To accelerate the compaction of columnar tables, OceanBase Database has significantly optimized the compaction process. For columnar tables, in addition to horizontal splitting for parallel compaction, vertical splitting is also supported. Multiple column compactions are grouped into one task, and the number of columns in a task can be dynamically adjusted based on system resources to maintain a good balance between compaction speed and memory usage.
Columnar encoding algorithm
OceanBase Database compresses stored data in two stages: hybrid row-column encoding compression and general compression. Hybrid row-column encoding is a built-in database algorithm that supports direct queries without decompression and uses encoded information for query filtering acceleration, especially significantly accelerating AP-type queries.
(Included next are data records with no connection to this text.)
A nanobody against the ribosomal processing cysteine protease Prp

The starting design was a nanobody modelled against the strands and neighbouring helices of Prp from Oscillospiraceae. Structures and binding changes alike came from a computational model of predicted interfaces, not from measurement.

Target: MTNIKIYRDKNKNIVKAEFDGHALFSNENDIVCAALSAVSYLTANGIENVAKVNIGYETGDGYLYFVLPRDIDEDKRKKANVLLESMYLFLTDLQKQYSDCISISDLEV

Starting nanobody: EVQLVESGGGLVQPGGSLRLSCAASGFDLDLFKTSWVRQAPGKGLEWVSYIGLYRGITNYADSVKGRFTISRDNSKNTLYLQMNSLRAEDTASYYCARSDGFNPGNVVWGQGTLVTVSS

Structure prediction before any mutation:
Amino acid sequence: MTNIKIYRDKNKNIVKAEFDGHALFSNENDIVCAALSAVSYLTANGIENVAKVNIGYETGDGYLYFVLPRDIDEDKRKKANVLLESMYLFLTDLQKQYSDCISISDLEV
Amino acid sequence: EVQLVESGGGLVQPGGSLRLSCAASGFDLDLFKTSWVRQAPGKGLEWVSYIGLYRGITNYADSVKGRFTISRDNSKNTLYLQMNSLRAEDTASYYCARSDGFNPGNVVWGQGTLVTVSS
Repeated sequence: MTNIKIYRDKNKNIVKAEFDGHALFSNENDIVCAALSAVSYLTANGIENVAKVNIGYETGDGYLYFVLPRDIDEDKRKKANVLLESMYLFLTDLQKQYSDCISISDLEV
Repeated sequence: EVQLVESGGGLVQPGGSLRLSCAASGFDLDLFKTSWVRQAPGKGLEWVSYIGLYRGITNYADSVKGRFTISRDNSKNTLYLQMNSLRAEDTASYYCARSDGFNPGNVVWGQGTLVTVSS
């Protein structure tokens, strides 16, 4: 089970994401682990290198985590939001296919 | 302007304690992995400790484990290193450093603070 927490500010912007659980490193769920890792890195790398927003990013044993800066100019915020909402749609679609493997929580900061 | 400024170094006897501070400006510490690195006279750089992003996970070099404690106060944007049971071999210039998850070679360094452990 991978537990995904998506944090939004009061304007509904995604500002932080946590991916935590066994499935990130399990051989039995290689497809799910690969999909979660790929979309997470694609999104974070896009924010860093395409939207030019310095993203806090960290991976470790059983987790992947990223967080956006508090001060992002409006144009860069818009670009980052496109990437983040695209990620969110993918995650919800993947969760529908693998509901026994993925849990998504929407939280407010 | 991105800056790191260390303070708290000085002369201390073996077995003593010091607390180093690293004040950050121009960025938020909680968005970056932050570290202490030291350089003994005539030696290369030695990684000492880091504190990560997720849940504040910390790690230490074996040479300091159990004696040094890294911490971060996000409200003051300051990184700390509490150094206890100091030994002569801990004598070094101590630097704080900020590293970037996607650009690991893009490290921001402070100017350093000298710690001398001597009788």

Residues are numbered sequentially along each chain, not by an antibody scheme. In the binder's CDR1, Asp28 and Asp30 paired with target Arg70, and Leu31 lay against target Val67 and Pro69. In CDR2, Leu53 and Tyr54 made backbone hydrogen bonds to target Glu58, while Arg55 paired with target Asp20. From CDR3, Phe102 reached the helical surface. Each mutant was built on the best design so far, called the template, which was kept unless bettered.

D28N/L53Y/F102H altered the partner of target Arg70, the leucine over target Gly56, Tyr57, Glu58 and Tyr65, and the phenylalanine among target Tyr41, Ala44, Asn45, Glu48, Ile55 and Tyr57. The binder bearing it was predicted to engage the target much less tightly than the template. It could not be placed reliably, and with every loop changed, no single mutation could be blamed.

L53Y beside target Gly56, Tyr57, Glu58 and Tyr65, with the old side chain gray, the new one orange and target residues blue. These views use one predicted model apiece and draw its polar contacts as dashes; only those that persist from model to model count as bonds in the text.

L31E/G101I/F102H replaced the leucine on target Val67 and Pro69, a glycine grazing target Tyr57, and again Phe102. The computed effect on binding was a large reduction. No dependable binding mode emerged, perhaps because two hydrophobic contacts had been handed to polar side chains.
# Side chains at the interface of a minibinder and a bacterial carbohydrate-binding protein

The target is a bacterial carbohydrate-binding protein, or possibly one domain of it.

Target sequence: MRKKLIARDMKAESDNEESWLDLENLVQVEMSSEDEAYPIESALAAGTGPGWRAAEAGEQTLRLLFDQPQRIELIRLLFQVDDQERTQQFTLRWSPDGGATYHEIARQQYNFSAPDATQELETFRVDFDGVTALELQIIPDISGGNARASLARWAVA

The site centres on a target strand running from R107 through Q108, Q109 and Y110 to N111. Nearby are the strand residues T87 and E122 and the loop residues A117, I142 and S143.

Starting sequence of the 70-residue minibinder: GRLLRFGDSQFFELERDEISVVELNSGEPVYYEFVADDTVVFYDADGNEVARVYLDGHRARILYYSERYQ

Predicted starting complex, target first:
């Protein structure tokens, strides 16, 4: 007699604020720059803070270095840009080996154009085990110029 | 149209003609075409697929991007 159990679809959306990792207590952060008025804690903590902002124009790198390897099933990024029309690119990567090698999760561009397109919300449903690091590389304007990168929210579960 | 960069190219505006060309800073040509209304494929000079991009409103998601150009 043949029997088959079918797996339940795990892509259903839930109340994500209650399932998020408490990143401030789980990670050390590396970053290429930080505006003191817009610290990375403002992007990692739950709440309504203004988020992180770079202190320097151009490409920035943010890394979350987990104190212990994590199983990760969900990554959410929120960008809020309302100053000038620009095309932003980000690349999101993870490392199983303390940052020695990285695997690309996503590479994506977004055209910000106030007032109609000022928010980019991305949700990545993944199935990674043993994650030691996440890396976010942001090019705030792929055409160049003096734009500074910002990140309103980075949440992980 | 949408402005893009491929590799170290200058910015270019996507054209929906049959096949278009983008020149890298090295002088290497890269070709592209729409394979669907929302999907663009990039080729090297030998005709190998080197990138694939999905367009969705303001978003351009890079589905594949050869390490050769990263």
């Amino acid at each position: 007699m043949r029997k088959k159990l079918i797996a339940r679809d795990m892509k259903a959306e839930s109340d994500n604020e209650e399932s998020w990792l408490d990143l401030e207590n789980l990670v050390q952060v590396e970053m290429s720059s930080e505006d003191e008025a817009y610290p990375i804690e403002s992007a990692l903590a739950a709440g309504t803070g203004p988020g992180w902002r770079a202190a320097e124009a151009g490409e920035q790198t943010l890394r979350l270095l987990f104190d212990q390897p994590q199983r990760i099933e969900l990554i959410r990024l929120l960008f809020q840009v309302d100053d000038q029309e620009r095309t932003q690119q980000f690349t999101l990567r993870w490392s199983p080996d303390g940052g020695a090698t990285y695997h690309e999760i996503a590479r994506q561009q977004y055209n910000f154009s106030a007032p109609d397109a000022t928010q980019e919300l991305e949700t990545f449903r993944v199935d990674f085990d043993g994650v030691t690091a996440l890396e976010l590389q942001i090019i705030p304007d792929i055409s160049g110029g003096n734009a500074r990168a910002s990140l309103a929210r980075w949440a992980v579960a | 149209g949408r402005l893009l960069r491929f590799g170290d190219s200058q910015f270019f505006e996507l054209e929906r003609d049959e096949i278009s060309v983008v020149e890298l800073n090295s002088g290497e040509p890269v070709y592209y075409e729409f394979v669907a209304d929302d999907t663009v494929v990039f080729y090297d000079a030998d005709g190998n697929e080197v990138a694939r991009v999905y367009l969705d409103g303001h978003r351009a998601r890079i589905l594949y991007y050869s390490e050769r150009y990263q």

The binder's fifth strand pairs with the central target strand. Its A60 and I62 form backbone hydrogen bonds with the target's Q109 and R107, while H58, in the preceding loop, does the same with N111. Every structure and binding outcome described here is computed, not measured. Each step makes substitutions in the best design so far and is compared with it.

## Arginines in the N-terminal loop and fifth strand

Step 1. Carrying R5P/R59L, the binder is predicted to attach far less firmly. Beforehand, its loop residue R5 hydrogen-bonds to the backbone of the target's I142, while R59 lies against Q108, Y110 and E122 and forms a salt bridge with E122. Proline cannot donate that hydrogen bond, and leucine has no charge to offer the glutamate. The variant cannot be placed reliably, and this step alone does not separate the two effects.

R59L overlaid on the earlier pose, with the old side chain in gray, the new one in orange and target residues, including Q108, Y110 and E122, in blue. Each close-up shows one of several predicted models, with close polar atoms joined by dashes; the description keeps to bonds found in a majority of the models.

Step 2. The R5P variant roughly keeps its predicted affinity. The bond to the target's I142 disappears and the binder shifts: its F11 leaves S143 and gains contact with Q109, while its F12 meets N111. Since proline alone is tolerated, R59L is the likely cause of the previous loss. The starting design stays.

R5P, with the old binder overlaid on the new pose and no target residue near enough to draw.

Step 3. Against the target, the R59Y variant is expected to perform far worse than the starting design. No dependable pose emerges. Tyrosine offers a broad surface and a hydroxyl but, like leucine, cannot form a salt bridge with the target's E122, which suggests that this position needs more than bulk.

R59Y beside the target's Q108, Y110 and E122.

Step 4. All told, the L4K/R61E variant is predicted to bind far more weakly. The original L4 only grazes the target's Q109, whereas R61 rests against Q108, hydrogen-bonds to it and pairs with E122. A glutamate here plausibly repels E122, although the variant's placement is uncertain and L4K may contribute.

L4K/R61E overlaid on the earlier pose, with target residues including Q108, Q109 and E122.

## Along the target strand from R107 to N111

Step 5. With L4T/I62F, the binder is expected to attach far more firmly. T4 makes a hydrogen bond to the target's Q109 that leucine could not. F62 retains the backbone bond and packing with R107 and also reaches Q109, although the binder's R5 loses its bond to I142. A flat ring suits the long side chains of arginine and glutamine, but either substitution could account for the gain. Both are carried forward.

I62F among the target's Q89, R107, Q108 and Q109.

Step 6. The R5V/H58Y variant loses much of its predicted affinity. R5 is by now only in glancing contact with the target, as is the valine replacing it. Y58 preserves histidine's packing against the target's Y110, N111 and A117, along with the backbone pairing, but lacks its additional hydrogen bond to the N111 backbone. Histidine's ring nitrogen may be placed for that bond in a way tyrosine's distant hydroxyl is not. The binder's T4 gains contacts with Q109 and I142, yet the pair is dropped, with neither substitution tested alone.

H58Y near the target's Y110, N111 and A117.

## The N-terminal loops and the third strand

The existing hybrid row-column encoding algorithm, however, is still biased towards row organization. OceanBase Database has therefore developed a new columnar encoding algorithm specifically for columnar tables. Compared with the original algorithm, the new algorithm supports comprehensive vectorized execution for queries, SIMD optimization compatible with different instruction sets, and a significant increase in compression ratio for numeric data types, achieving overall performance and compression ratio improvements over the original algorithm.
Skip index
Most conventional columnar databases pre-aggregate each column of data at a certain granularity and persist the aggregation results. This way, when a user's query request accesses column data, the database can filter data using pre-aggregated data, greatly reducing data access overheads and unnecessary I/O consumption.
OceanBase Database also supports skip index for the columnar engine. It performs maximum value, minimum value, and null value aggregation on microblocks for each column and aggregates the microblock-level values to obtain macroblock-level and SSTable-level aggregation values. During a query, the system can drill down based on the scan range to select aggregation values of appropriate granularity for filtering and aggregated output.
Query pushdown
OceanBase Database has supported simple query pushdown since V3.2.x. From V4.x, storage has comprehensively supported vectorization and more pushdown features. In the columnar engine, pushdown features are further enhanced and expanded, specifically manifested in the following aspects:
All query filters are pushed down, and skip indexes and encoding information can be further used to accelerate queries based on filter types.
Common aggregate functions are pushed down. In non-group-by scenarios, aggregate functions such as COUNT(), MAX(), MIN(), SUM(), and AVG() can be pushed down to the storage engine.
Group By is pushed down. If the number of distinct values (NDV) of a column is small, Group By can be pushed down to storage for computation. Microblock dictionary information can be used to significantly accelerate the process.